*** Input data Section Begins ***
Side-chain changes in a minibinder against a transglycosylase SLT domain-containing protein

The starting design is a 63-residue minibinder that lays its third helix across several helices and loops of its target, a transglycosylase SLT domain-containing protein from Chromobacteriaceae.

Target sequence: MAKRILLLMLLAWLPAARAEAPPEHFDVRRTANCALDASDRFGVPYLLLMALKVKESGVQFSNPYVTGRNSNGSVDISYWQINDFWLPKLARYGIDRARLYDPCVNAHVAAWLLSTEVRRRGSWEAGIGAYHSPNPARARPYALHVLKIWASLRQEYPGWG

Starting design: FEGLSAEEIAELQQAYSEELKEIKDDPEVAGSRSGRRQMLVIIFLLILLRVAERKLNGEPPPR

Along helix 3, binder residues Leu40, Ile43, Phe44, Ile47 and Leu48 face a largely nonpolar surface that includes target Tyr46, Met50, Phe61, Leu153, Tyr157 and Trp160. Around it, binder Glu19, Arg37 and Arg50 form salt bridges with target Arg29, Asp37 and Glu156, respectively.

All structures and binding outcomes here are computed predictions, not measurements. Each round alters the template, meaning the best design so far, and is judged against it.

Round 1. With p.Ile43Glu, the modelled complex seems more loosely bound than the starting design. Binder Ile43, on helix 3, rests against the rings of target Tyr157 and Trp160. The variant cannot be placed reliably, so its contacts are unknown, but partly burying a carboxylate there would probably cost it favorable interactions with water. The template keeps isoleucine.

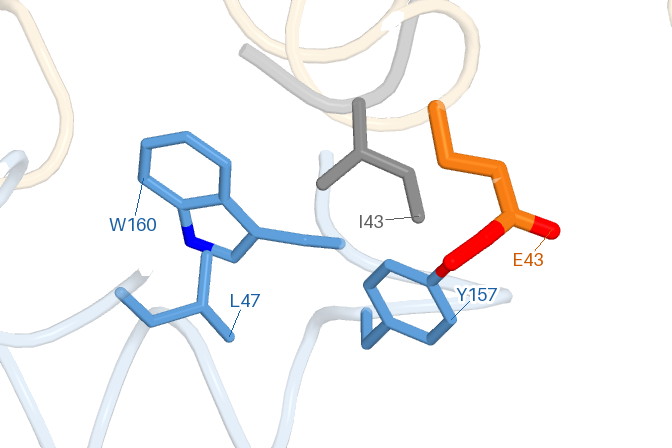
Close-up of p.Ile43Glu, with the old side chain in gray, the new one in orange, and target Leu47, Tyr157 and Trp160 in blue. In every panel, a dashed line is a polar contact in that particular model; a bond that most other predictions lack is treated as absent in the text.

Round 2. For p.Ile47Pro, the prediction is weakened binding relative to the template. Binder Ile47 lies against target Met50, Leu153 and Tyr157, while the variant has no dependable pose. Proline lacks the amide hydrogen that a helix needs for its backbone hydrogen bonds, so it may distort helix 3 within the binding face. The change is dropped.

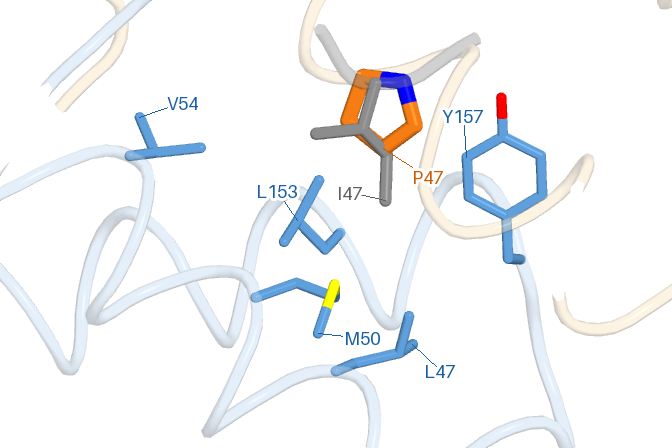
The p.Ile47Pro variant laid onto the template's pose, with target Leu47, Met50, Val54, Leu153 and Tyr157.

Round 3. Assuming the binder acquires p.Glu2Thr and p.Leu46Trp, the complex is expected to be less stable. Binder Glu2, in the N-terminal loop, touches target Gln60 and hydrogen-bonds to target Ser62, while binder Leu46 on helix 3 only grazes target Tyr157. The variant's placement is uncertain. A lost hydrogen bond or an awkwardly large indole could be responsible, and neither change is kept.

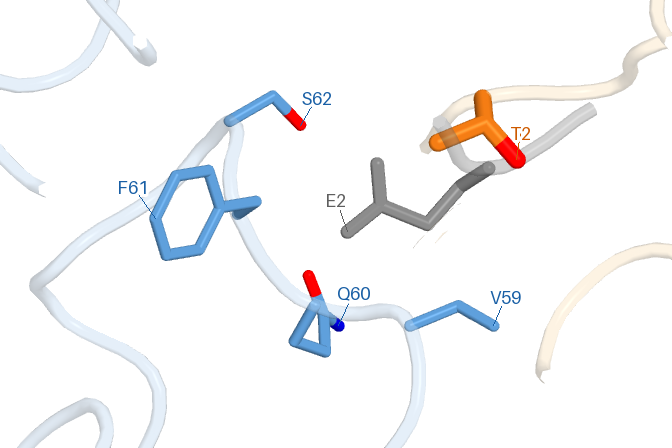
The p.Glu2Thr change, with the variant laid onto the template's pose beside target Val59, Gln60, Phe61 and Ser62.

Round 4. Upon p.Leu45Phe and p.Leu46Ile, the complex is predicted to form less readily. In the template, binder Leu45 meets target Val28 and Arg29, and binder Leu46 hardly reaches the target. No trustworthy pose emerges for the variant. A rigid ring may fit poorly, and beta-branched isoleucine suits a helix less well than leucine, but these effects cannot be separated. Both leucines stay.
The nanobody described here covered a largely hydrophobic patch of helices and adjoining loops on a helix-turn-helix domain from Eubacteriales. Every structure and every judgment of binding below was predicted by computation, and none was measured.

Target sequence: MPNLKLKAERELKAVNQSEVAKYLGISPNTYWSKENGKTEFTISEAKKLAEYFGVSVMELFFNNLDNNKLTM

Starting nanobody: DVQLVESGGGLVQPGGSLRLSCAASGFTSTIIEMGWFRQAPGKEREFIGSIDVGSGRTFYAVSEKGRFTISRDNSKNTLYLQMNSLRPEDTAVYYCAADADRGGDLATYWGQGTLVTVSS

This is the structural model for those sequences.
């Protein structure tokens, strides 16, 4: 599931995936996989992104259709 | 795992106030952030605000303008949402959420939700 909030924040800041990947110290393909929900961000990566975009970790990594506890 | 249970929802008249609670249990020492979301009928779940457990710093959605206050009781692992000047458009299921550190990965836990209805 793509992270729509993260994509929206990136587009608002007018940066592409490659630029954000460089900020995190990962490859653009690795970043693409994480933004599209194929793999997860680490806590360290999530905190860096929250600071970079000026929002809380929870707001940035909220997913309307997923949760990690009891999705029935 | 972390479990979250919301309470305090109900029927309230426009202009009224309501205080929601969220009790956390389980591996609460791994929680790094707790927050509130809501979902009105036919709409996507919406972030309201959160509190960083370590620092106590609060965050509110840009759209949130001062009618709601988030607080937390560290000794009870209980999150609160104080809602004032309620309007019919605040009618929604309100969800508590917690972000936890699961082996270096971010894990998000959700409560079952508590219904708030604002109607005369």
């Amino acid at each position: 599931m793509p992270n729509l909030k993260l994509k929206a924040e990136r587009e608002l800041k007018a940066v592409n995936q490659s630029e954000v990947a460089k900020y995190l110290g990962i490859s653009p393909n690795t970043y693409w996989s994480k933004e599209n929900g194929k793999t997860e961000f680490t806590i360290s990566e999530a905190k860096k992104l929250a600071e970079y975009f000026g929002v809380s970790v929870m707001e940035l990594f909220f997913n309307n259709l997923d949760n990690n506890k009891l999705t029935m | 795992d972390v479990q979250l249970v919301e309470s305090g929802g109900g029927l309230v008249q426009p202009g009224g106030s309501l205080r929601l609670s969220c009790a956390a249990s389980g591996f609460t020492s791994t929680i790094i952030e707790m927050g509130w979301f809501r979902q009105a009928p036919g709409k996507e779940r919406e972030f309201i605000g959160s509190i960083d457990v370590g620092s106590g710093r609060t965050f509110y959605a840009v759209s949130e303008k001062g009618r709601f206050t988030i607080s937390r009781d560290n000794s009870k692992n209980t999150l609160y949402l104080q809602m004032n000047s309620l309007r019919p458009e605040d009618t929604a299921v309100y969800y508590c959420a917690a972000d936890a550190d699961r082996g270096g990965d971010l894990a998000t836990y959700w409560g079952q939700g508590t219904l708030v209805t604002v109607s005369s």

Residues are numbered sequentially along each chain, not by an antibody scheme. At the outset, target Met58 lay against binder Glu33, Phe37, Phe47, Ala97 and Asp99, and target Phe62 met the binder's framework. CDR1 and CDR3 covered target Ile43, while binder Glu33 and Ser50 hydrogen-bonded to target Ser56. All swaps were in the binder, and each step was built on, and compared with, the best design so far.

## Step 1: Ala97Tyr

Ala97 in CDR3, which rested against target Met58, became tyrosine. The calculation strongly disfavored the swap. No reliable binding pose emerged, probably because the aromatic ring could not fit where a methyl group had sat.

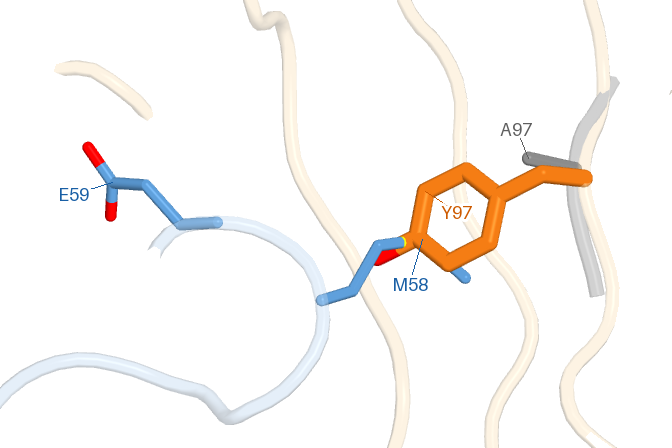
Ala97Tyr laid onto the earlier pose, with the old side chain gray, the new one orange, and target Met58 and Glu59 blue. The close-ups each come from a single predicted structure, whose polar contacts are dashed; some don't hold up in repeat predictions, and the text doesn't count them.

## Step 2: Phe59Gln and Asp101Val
*** Input data Section Ends ***
▶ What is required: Between and including the line with "Round 2. For" and the line with "The p.Ile47Pro variant", repeat every line exactly as it appears above, with pictures left out.

▶ Solution:
Round 2. For p.Ile47Pro, the prediction is weakened binding relative to the template. Binder Ile47 lies against target Met50, Leu153 and Tyr157, while the variant has no dependable pose. Proline lacks the amide hydrogen that a helix needs for its backbone hydrogen bonds, so it may distort helix 3 within the binding face. The change is dropped.

The p.Ile47Pro variant laid onto the template's pose, with target Leu47, Met50, Val54, Leu153 and Tyr157.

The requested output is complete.